A lot of us have heard the term over the last few years, but few of us can describe it accurately in a conversation. I am talking about quantitative easing.
This monetary policy enacted by the Federal Reserve Bank, or the Fed, is one of the tools available to stimulate growth in the economy when things are slow.
That part we may all know, but…
What exactly is it?
Quantitative easing, usually just referred to as QE, is a way of pumping more money into the financial system. It works when the Fed buys U.S. Treasury bonds and other assets on the open market from banks and other institutions that hold them.
This has the effect of pushing more money (liquidity) into the system. By driving up the supply of money available for the banks to lend, the Fed hopes to stimulate lending to businesses, thus creating economic growth.
Why did the Fed begin this policy?
The Fed has a responsibility as part of its mandate to maintain financial stability and create jobs through setting monetary policy.

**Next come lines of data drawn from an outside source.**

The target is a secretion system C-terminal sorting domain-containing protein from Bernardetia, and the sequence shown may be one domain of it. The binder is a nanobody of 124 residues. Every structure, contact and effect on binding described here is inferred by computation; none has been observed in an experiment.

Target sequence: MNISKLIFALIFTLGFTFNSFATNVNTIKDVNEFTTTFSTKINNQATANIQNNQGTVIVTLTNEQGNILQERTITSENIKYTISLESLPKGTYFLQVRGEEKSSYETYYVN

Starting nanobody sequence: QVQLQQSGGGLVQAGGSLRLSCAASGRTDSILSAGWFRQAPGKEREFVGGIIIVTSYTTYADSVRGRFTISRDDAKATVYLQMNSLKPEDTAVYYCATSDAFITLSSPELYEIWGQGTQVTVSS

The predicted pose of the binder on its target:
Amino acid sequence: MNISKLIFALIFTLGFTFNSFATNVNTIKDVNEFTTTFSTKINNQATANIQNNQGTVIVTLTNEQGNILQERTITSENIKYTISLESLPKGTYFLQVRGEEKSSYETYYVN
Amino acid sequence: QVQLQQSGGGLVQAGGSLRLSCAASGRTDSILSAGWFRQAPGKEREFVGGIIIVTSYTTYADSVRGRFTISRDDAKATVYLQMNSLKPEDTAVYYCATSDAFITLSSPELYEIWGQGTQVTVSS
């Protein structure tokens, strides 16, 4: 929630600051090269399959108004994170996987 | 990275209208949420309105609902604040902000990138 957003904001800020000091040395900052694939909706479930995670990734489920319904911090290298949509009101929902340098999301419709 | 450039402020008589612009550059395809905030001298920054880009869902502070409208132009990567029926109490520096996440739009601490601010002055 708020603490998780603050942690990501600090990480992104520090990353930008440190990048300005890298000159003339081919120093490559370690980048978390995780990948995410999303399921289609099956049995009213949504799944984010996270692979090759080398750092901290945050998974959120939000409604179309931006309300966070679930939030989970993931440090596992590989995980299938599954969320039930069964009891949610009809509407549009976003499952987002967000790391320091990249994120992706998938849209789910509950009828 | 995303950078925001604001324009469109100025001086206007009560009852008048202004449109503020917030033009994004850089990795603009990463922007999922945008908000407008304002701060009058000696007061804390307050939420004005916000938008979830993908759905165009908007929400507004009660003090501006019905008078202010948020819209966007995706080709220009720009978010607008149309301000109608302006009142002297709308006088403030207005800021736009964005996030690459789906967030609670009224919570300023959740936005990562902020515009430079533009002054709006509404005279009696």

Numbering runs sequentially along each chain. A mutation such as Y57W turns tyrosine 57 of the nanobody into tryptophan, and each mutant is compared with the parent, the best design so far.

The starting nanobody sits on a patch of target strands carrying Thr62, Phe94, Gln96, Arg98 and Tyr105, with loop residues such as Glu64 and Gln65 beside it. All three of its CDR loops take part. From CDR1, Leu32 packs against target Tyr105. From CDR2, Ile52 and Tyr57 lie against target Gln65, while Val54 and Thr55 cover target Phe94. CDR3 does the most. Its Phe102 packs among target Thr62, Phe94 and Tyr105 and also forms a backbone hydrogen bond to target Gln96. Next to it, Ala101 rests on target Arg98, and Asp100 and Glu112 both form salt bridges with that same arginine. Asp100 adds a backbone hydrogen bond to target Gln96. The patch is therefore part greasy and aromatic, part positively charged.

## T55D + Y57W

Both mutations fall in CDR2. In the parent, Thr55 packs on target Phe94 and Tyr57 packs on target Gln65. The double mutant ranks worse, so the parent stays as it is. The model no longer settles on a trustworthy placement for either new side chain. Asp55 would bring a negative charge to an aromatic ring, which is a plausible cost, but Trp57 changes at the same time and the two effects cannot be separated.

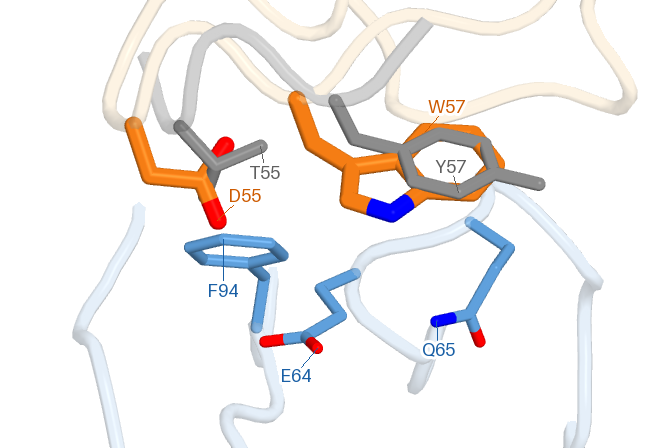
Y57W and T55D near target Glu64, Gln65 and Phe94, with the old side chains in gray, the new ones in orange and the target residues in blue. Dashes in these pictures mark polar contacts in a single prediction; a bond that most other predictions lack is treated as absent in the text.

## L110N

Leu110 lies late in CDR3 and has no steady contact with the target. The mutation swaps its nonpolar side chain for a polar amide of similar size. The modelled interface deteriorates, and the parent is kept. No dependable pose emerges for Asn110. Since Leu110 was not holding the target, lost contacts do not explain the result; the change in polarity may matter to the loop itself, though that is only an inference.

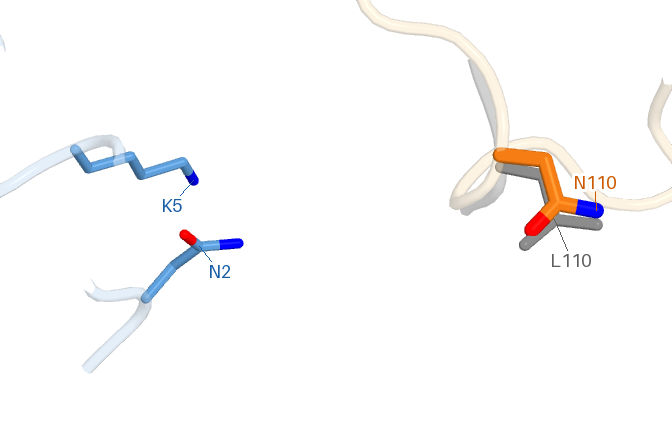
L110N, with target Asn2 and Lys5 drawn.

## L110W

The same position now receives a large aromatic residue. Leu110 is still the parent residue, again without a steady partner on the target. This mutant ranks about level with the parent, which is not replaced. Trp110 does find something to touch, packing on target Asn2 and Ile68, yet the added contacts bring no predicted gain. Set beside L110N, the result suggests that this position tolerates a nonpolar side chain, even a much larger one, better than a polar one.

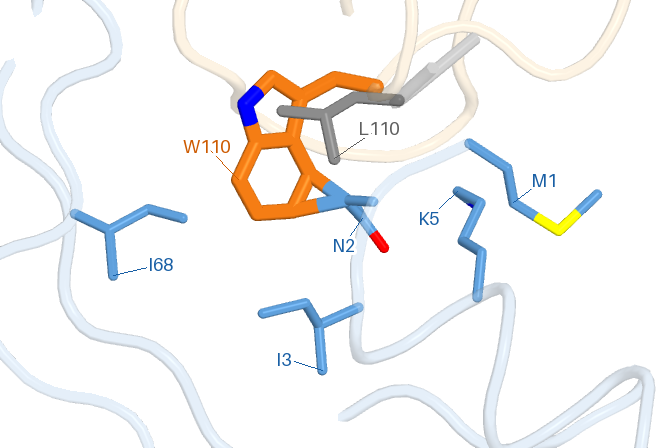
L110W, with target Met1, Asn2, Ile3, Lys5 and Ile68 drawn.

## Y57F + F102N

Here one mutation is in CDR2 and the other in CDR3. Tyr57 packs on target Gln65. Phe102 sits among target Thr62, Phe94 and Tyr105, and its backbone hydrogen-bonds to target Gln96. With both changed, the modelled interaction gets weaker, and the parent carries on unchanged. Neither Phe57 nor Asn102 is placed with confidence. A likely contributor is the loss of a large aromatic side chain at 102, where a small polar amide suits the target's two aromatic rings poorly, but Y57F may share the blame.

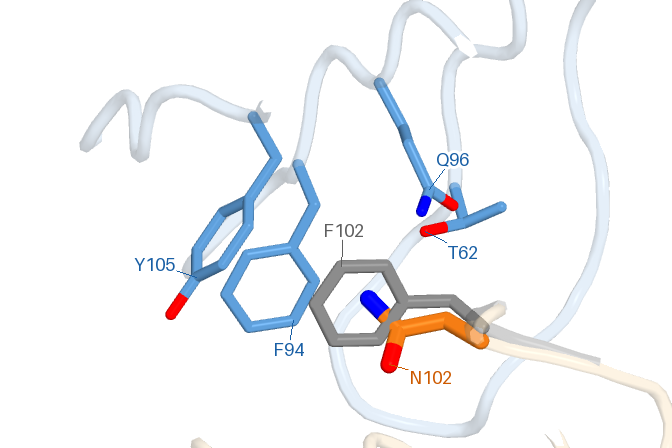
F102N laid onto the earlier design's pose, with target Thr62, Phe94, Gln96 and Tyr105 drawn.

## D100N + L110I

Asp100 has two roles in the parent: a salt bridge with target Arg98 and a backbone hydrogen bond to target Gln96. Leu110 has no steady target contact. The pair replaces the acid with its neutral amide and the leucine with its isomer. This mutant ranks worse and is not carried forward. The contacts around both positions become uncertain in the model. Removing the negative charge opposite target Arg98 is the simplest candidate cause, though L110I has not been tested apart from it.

How it does this is by raising or lowering short-term interest rates, making it either less or more attractive for businesses to borrow and grow.
“After the financial crisis however, the Fed
lowered short-term rates to essentially zero.”
In other words, there was little else they could do on that front.
Then they began quantitative easing. The process of bond buying and adding liquidity to the market also has the effect of lowering long-term interest rates. Currently the Fed is a consistent buyer of $85 billion of bonds each month as part of their third round of quantitative easing (QE3).
Is is working?
In order to understand if the Fed’s QE policy is having a positive impact on the economy, let’s take a look at a few key indicators of our economic growth:
When QE3 was initiated in September of 2012, the average 30-year mortgage rate was 3.55 percent. In May of 2013, it dipped to 3.35 percent. Home sales, one of the key measures of economic prosperity, increased by 17 percent over that period.
The unemployment rate when QE3 began was around 8.7 percent nationally. Currently, it’s hovering at around 7.3 percent.
Gross domestic product (GDP) is a measure of the goods and services our economy produces. It is currently running at a growth rate of around 2.5 percent. This is better than when the economic crisis hit, but it is around the same level as before QE3 was initiated.
Consumer spending accounts for two-thirds of our economy. Growth in consumer spending has bounced around between 1.3 percent and 1.8 percent for the past two years.
As you can see from these numbers, the success of QE3 is mixed. While it does seem to be moving us in the right direction, it is far from the engine of economic growth we need.
The better question at this point might be: What happens when the Fed ends its QE policy? The jury is still out on that one, but every indication is it will not happen any time soon.